__Directions for this task__
Write out the listing below without alteration, omitting its pictures.
+-------+
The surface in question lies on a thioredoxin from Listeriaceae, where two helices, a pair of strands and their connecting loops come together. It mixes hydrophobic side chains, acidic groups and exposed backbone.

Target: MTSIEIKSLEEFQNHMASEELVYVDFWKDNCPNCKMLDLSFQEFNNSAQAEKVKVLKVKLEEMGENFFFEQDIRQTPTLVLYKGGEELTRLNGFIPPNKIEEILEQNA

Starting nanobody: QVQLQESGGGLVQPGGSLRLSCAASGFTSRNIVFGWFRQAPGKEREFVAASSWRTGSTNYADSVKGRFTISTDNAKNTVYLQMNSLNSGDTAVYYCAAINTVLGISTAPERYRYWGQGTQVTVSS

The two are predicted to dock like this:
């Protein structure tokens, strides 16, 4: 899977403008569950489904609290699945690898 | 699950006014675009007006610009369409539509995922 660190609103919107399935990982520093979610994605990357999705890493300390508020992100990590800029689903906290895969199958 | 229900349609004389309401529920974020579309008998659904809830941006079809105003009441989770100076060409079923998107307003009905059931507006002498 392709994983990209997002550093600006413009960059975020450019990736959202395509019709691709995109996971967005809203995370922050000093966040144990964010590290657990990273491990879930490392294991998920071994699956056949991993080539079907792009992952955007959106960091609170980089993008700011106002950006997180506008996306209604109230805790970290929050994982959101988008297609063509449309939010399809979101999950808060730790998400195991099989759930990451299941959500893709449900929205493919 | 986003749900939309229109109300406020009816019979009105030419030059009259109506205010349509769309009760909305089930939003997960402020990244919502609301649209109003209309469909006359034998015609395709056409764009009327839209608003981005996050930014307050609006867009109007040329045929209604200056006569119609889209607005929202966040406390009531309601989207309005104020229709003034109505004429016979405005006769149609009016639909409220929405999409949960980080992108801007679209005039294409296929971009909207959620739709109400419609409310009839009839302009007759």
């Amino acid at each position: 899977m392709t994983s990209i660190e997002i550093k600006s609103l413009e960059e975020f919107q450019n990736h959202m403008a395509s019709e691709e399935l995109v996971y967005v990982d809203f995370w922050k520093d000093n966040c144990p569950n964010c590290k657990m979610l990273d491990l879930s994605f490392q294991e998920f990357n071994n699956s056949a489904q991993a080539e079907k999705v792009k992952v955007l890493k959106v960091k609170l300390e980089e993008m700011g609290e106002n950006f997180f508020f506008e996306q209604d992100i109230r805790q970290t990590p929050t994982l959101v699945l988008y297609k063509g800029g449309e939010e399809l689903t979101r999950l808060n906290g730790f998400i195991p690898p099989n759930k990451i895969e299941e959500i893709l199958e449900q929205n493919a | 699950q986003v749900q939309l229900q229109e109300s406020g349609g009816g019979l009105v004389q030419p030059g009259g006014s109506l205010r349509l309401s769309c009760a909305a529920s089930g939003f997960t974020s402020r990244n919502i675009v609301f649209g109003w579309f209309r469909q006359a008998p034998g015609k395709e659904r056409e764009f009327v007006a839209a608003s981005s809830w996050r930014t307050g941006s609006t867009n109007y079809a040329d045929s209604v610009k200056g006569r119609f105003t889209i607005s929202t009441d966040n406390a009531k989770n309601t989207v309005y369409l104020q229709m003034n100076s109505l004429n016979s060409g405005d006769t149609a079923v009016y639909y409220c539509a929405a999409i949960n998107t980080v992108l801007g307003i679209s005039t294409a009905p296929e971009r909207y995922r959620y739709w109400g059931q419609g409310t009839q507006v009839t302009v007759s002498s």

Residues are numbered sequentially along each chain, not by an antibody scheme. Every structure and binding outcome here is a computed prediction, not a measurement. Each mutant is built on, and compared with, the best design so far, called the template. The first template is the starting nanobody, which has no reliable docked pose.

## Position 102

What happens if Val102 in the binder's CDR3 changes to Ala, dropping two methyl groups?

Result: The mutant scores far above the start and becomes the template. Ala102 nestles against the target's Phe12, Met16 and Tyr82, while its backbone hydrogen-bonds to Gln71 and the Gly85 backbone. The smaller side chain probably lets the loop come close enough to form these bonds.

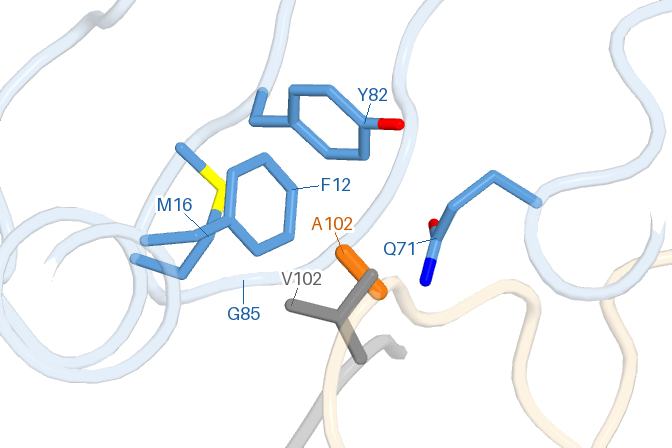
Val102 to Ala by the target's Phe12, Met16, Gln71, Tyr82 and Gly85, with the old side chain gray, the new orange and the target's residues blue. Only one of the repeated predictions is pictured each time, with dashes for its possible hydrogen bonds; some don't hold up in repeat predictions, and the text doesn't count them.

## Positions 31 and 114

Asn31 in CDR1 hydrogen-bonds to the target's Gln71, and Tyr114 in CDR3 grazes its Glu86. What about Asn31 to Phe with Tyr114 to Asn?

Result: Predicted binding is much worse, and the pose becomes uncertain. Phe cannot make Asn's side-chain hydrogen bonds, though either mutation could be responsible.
+-------+
__Response to the task__
The surface in question lies on a thioredoxin from Listeriaceae, where two helices, a pair of strands and their connecting loops come together. It mixes hydrophobic side chains, acidic groups and exposed backbone.

Target: MTSIEIKSLEEFQNHMASEELVYVDFWKDNCPNCKMLDLSFQEFNNSAQAEKVKVLKVKLEEMGENFFFEQDIRQTPTLVLYKGGEELTRLNGFIPPNKIEEILEQNA

Starting nanobody: QVQLQESGGGLVQPGGSLRLSCAASGFTSRNIVFGWFRQAPGKEREFVAASSWRTGSTNYADSVKGRFTISTDNAKNTVYLQMNSLNSGDTAVYYCAAINTVLGISTAPERYRYWGQGTQVTVSS

The two are predicted to dock like this:
């Protein structure tokens, strides 16, 4: 899977403008569950489904609290699945690898 | 699950006014675009007006610009369409539509995922 660190609103919107399935990982520093979610994605990357999705890493300390508020992100990590800029689903906290895969199958 | 229900349609004389309401529920974020579309008998659904809830941006079809105003009441989770100076060409079923998107307003009905059931507006002498 392709994983990209997002550093600006413009960059975020450019990736959202395509019709691709995109996971967005809203995370922050000093966040144990964010590290657990990273491990879930490392294991998920071994699956056949991993080539079907792009992952955007959106960091609170980089993008700011106002950006997180506008996306209604109230805790970290929050994982959101988008297609063509449309939010399809979101999950808060730790998400195991099989759930990451299941959500893709449900929205493919 | 986003749900939309229109109300406020009816019979009105030419030059009259109506205010349509769309009760909305089930939003997960402020990244919502609301649209109003209309469909006359034998015609395709056409764009009327839209608003981005996050930014307050609006867009109007040329045929209604200056006569119609889209607005929202966040406390009531309601989207309005104020229709003034109505004429016979405005006769149609009016639909409220929405999409949960980080992108801007679209005039294409296929971009909207959620739709109400419609409310009839009839302009007759």
């Amino acid at each position: 899977m392709t994983s990209i660190e997002i550093k600006s609103l413009e960059e975020f919107q450019n990736h959202m403008a395509s019709e691709e399935l995109v996971y967005v990982d809203f995370w922050k520093d000093n966040c144990p569950n964010c590290k657990m979610l990273d491990l879930s994605f490392q294991e998920f990357n071994n699956s056949a489904q991993a080539e079907k999705v792009k992952v955007l890493k959106v960091k609170l300390e980089e993008m700011g609290e106002n950006f997180f508020f506008e996306q209604d992100i109230r805790q970290t990590p929050t994982l959101v699945l988008y297609k063509g800029g449309e939010e399809l689903t979101r999950l808060n906290g730790f998400i195991p690898p099989n759930k990451i895969e299941e959500i893709l199958e449900q929205n493919a | 699950q986003v749900q939309l229900q229109e109300s406020g349609g009816g019979l009105v004389q030419p030059g009259g006014s109506l205010r349509l309401s769309c009760a909305a529920s089930g939003f997960t974020s402020r990244n919502i675009v609301f649209g109003w579309f209309r469909q006359a008998p034998g015609k395709e659904r056409e764009f009327v007006a839209a608003s981005s809830w996050r930014t307050g941006s609006t867009n109007y079809a040329d045929s209604v610009k200056g006569r119609f105003t889209i607005s929202t009441d966040n406390a009531k989770n309601t989207v309005y369409l104020q229709m003034n100076s109505l004429n016979s060409g405005d006769t149609a079923v009016y639909y409220c539509a929405a999409i949960n998107t980080v992108l801007g307003i679209s005039t294409a009905p296929e971009r909207y995922r959620y739709w109400g059931q419609g409310t009839q507006v009839t302009v007759s002498s």

Residues are numbered sequentially along each chain, not by an antibody scheme. Every structure and binding outcome here is a computed prediction, not a measurement. Each mutant is built on, and compared with, the best design so far, called the template. The first template is the starting nanobody, which has no reliable docked pose.

## Position 102

What happens if Val102 in the binder's CDR3 changes to Ala, dropping two methyl groups?

Result: The mutant scores far above the start and becomes the template. Ala102 nestles against the target's Phe12, Met16 and Tyr82, while its backbone hydrogen-bonds to Gln71 and the Gly85 backbone. The smaller side chain probably lets the loop come close enough to form these bonds.

Val102 to Ala by the target's Phe12, Met16, Gln71, Tyr82 and Gly85, with the old side chain gray, the new orange and the target's residues blue. Only one of the repeated predictions is pictured each time, with dashes for its possible hydrogen bonds; some don't hold up in repeat predictions, and the text doesn't count them.

## Positions 31 and 114

Asn31 in CDR1 hydrogen-bonds to the target's Gln71, and Tyr114 in CDR3 grazes its Glu86. What about Asn31 to Phe with Tyr114 to Asn?

Result: Predicted binding is much worse, and the pose becomes uncertain. Phe cannot make Asn's side-chain hydrogen bonds, though either mutation could be responsible.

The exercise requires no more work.